For ISIL, which represents the opposite extreme of the spectrum, to have followers in this region – or at least people it has been able to control it with relative ease – should be regarded as damning evidence that the governments that formally ruled these areas have done a bad job.
Sufis have been at the forefront of ISIL’s targets. Sufi imams at mosques were replaced by clerics who preach anti-Sufi messages. Sufi shrines were quickly destroyed in every village or town controlled by ISIL. Some Sufi clerics were punished or killed after the militants accused them of practising sorcery. The majority of Sufis in the region either fled or converted to ISIL’s religious doctrine.
The Kurdish Al Khaznawi family follows a Sufi order in northeastern Syria. Before ISIL ruled the area, thousands of people would travel from across eastern Syria to embrace the order.
"Sufism stands to the opposite of ISIL," said Dr Murshid Al Khaznawi, a Kurdish political leader. "In its emotional and religious teachings, Sufism emphasises that Wahhabism, or Salafism, moves away from spirituality and expressing love to the Prophet and saints. Sufi clerics played on this factor for a long time."
He said Sufi teachings safeguarded many people from embracing ISIL. Among the Kurds, he said, another segment of society had gravitated towards secular political parties that kept young people away from "religious debates" altogether. When ISIL took control of the area, however, a large number of people joined it.
"I remember, for example, when ISIL attacked Tal Marouf, burnt the mosque and destroyed the Khaznawi shrines.

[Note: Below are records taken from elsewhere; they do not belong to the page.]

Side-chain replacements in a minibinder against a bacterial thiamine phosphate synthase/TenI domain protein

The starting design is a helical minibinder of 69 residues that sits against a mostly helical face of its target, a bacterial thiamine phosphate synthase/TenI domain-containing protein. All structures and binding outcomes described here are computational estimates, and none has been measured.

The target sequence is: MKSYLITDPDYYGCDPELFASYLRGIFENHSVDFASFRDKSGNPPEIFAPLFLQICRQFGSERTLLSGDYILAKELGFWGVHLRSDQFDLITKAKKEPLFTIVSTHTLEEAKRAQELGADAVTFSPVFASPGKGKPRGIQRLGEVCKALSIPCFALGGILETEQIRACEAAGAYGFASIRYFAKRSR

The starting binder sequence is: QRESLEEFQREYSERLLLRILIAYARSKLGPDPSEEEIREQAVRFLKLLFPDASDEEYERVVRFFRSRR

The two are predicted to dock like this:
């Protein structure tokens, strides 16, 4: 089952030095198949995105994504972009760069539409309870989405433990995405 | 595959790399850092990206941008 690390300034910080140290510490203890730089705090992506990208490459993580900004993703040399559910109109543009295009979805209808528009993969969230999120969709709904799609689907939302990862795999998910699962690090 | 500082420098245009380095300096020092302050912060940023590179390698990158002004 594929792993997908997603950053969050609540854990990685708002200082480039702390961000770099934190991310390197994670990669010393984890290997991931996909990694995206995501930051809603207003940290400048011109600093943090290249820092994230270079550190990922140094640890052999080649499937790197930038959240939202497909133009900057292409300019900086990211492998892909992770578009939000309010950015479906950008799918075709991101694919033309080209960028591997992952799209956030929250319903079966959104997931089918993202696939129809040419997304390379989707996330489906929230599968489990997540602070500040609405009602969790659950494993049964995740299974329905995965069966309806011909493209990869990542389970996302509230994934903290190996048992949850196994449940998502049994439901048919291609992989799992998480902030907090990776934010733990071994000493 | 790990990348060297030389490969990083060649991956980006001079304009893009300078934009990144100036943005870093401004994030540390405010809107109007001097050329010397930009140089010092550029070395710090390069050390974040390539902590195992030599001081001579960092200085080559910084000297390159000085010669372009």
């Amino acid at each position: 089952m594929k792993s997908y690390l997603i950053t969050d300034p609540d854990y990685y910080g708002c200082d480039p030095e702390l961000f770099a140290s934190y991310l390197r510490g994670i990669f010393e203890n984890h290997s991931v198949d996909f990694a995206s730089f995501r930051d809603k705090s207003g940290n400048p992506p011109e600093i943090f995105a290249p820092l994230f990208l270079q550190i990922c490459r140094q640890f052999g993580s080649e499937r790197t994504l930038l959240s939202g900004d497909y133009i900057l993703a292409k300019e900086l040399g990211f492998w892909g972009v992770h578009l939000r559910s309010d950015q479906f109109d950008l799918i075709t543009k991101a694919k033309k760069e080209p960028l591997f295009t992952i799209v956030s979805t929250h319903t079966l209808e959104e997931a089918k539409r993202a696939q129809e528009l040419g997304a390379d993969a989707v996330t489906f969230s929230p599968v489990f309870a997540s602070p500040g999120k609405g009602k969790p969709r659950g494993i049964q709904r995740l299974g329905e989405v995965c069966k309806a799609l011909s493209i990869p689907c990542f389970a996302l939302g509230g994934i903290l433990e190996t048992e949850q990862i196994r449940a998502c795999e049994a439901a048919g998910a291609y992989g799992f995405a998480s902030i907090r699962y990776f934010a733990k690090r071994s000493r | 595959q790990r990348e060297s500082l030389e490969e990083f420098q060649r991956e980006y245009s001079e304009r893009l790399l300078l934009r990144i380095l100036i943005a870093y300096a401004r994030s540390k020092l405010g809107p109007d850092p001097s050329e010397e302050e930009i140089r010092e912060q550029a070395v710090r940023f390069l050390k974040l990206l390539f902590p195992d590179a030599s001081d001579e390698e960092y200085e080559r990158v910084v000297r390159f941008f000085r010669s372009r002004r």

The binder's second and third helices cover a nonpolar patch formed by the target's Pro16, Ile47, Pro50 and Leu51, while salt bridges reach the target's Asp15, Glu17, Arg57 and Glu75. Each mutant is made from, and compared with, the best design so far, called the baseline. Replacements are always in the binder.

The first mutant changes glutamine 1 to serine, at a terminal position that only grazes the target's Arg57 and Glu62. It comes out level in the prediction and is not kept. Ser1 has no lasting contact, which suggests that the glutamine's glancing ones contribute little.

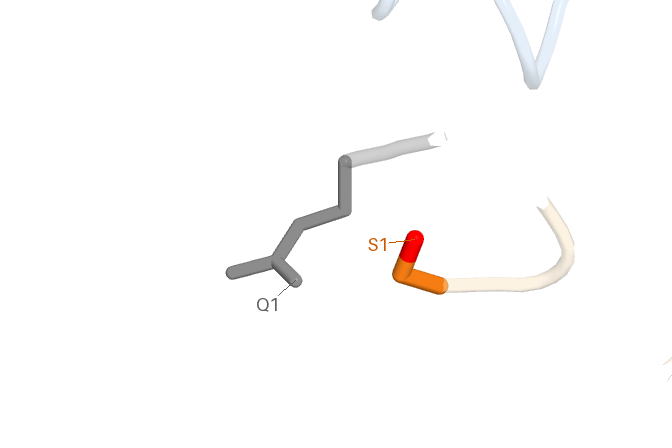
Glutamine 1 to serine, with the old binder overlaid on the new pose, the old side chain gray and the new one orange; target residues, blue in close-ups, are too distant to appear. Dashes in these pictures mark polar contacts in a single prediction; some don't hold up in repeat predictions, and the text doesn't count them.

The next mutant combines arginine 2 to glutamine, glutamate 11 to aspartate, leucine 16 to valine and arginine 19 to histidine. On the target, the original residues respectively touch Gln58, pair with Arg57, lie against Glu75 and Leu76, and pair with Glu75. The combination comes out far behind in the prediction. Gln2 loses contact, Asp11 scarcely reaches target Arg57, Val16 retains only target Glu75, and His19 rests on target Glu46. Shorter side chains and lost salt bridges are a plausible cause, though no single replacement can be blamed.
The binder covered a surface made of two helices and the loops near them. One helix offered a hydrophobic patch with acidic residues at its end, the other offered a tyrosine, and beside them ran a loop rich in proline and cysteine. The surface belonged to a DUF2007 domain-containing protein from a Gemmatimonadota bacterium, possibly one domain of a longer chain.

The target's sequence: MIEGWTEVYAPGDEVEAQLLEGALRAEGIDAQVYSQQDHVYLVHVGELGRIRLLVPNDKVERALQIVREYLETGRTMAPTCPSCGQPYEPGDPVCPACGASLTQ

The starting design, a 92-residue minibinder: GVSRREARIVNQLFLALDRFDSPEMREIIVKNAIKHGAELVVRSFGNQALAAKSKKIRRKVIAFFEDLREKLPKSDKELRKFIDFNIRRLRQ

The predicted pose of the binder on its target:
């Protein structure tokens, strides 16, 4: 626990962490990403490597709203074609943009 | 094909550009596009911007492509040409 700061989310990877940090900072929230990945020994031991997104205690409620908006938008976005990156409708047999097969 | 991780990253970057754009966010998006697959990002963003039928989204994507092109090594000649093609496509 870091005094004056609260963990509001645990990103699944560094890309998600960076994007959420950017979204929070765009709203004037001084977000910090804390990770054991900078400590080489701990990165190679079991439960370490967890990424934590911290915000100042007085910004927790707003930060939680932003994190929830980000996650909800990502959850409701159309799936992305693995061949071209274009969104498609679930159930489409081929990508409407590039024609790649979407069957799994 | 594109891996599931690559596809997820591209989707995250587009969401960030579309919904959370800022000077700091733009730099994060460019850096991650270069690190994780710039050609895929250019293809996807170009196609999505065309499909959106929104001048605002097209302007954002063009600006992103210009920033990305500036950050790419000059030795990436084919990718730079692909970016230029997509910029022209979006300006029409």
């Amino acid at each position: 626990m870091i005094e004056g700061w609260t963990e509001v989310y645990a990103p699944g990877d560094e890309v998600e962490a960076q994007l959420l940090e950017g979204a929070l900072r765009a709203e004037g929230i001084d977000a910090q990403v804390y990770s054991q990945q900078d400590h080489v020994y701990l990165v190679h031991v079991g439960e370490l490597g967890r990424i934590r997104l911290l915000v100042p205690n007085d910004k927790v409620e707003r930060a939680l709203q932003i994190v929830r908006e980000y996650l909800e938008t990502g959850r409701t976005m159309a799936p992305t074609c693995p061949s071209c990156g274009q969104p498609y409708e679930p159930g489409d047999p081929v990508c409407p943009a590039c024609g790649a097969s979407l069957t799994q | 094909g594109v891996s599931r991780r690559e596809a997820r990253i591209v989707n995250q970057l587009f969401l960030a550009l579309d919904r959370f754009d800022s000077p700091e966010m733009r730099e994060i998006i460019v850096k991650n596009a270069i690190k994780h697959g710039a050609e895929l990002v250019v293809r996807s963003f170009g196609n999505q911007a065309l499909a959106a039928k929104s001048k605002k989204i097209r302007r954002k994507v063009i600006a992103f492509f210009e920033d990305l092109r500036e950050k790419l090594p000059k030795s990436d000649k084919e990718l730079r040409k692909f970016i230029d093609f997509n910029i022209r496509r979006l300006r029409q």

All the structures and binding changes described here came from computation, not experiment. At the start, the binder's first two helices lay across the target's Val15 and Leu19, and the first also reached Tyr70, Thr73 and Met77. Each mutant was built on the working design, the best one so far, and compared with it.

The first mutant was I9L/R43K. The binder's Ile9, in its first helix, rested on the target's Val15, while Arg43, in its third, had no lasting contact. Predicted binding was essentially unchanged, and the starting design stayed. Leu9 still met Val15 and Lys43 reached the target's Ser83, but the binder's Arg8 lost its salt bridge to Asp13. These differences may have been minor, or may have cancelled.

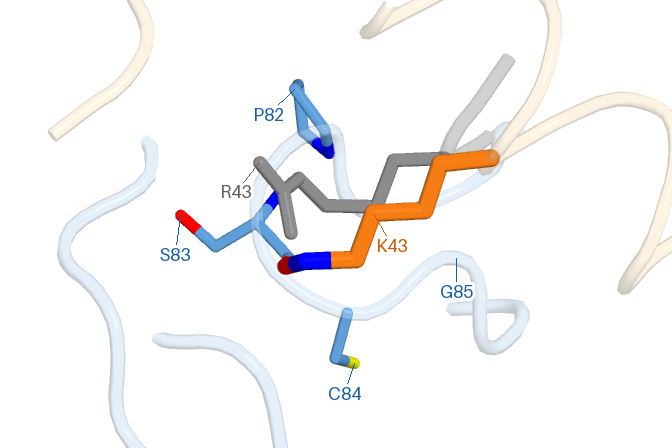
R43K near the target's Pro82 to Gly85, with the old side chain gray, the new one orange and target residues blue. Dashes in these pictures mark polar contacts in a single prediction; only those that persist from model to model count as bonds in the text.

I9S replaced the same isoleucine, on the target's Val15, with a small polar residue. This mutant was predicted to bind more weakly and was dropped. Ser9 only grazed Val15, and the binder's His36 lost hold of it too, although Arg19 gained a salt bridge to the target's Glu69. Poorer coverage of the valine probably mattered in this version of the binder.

Many of those who were present at these scenes were surprised to see some old disciples of the Khaznawi sheikhs. When they came with ISIL, they were familiar with the little details, the streets and the houses."
Mr Al Khaznawi cites two reasons for people turning against the Sufi clergy. First, the clerics did not support the peaceful movement against the Syrian regime in 2011. As with the tribal chiefs, they stood by president Bashar Al Assad. Also, many clerics did not show leadership at that time and instead looked after their own interests.
So, the collapse of Sufi clerical authority in the public eye added to the problems caused by the systematic war that ISIL waged against Sufism and Sufi teachings in the region.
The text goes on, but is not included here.